Is your organization run by a real leader?
Paul H. O’Neill, former Secretary of the Treasury and Alcoa CEO, said that if everyone in an organization can answer ‘Yes’ to the following three questions then you have a real leader at the top.
- Are you treated with dignity and respect every day without regard to who you are or your position in the company?
- Are you given the things you need – education, tools, money – so that you can make a contribution to the organization that provides meaning to your life?
- Are you recognized for what you do?
It’s the little extras in the definition above that caught my ear as he spoke this past Tuesday (11/2/2010) at Indiana University. …Respect regardless of position. …Provides meaning to your life. …Recognition. Have you worked at such a place where these points were universally true?
“A real leader unleashes the 20% discretionary intelligence and energy of the people in in the enterprise. You can not incentivise it out of them. You can’t give them enough money to so they’ll give you the extra 20%. You can only get it by creating the conditions. […] These conditions can not exist unless there is a real leader in place,” said O’Neill.
When I asked if he had examples in the U.S. who were pursuing this effort he mentioned the Seattle based Virginia Mason Clinic. When they asked themselves about caregiving from the viewpoint of the patient, they realized things could be better. Often during a 12 hour visit for chemo half the time was spent waiting for the convenience of the caregivers. By asking themselves from a value proposition – ‘we want to make life better for our patients’ – they redesigned the process, cutting visit length in half. This happened because the CEO Gary Kaplan pursues these principles. (The center is the subject of an upcoming book by Charles Kenney, Transforming Health Care: Virginia Mason Medical Center’s Pursuit of the Perfect Patient Experience. )

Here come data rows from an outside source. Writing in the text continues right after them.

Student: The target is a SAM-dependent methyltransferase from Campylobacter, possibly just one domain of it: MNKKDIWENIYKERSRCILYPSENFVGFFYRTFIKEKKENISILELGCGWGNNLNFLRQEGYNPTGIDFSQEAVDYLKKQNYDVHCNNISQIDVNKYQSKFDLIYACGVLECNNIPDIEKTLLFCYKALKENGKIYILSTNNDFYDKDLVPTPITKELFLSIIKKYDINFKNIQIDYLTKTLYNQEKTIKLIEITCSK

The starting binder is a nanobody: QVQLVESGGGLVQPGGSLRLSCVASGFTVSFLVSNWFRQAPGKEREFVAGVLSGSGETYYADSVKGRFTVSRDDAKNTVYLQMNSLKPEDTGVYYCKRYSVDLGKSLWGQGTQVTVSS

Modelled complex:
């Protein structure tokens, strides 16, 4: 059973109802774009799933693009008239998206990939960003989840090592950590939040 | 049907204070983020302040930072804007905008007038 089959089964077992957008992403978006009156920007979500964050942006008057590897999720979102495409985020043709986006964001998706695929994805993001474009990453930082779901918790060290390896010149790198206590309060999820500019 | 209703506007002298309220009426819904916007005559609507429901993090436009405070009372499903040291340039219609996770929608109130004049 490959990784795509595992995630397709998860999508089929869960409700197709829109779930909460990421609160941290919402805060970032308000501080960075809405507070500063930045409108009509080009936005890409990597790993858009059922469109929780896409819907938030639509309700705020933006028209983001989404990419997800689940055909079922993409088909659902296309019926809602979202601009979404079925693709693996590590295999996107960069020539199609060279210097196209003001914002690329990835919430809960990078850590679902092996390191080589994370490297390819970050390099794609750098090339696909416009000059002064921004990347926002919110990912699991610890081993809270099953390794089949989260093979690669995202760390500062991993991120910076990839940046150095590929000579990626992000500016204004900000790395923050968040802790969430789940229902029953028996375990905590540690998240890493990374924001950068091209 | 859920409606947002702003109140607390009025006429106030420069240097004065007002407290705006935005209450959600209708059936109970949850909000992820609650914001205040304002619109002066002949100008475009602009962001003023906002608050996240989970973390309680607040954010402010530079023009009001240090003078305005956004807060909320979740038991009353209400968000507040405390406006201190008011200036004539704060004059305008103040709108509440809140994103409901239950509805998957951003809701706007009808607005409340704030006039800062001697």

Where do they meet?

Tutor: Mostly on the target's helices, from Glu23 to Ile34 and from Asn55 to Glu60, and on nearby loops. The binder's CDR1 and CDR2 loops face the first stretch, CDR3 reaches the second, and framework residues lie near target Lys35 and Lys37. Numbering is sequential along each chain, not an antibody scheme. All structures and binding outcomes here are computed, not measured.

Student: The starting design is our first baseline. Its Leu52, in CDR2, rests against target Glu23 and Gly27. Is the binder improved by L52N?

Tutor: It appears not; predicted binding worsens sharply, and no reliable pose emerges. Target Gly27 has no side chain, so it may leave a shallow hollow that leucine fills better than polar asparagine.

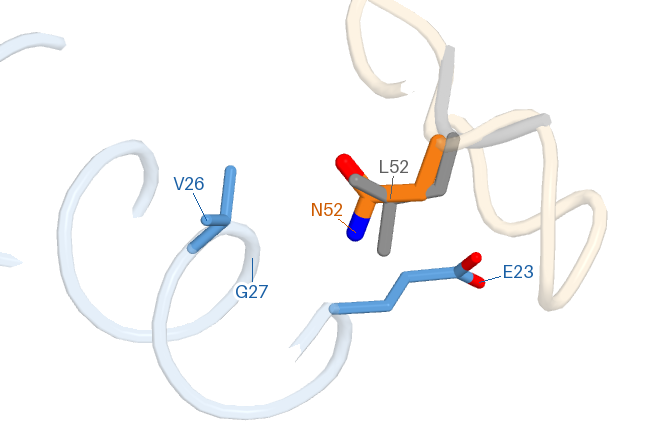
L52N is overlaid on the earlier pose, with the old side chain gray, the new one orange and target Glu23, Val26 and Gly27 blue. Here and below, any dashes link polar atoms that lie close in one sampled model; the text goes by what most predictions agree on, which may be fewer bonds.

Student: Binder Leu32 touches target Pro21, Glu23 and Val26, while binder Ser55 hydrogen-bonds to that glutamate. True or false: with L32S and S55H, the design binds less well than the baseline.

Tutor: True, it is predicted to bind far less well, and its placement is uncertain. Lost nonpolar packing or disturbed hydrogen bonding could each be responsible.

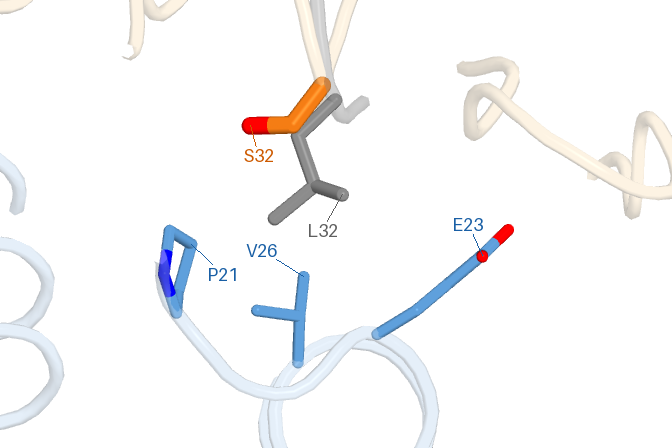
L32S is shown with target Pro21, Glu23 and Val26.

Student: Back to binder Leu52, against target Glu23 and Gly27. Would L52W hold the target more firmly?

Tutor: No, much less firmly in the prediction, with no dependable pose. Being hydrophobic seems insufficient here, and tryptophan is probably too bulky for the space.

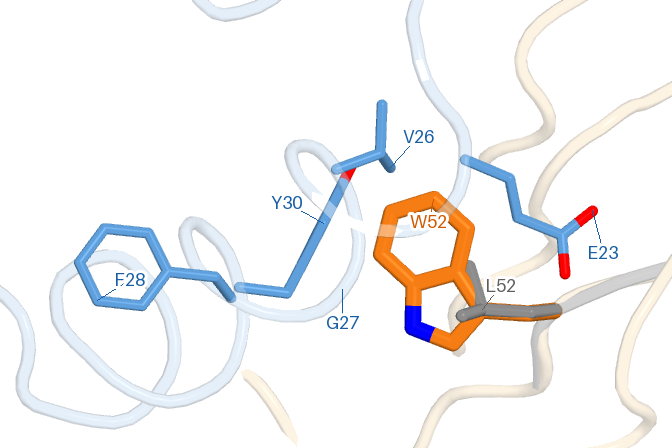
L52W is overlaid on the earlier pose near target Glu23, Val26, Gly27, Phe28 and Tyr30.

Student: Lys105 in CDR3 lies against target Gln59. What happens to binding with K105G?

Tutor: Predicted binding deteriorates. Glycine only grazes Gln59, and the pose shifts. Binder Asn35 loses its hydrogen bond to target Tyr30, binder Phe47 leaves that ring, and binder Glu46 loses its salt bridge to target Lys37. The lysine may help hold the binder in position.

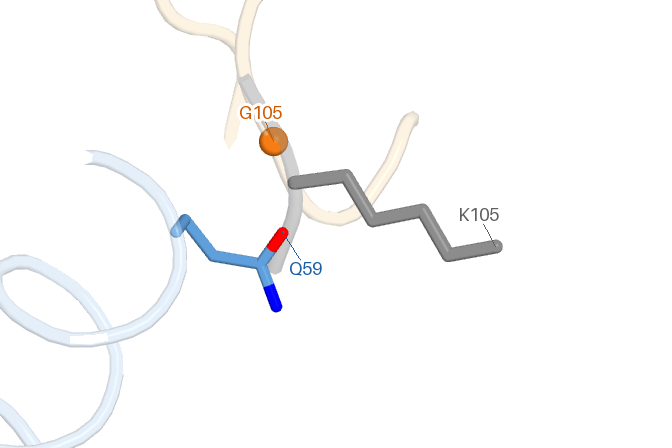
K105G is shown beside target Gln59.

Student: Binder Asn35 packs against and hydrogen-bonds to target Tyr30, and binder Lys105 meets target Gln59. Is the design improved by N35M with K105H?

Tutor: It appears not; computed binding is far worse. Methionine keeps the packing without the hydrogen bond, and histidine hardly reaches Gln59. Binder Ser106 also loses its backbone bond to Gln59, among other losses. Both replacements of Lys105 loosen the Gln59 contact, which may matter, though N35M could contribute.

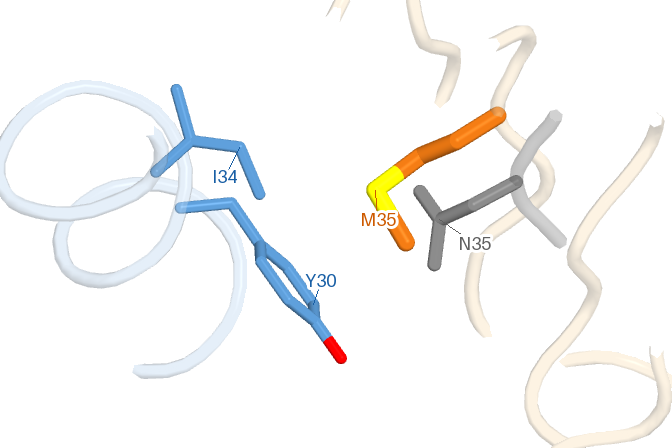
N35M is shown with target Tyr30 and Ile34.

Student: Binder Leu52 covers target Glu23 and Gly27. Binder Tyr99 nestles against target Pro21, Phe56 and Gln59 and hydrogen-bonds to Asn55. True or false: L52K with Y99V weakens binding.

The ability of leaders to drive habitual organizational excellence enabling discover and continuous improvement is a critical element In the long term health and innovative ability of a company. Examples he gave of how creating an organization based on the three principles above seemed to indicate they could be a powerful way to see relationships and organizational challenges from a completely different point of view – thereby unleashing that extra 20% every company so desperately needs.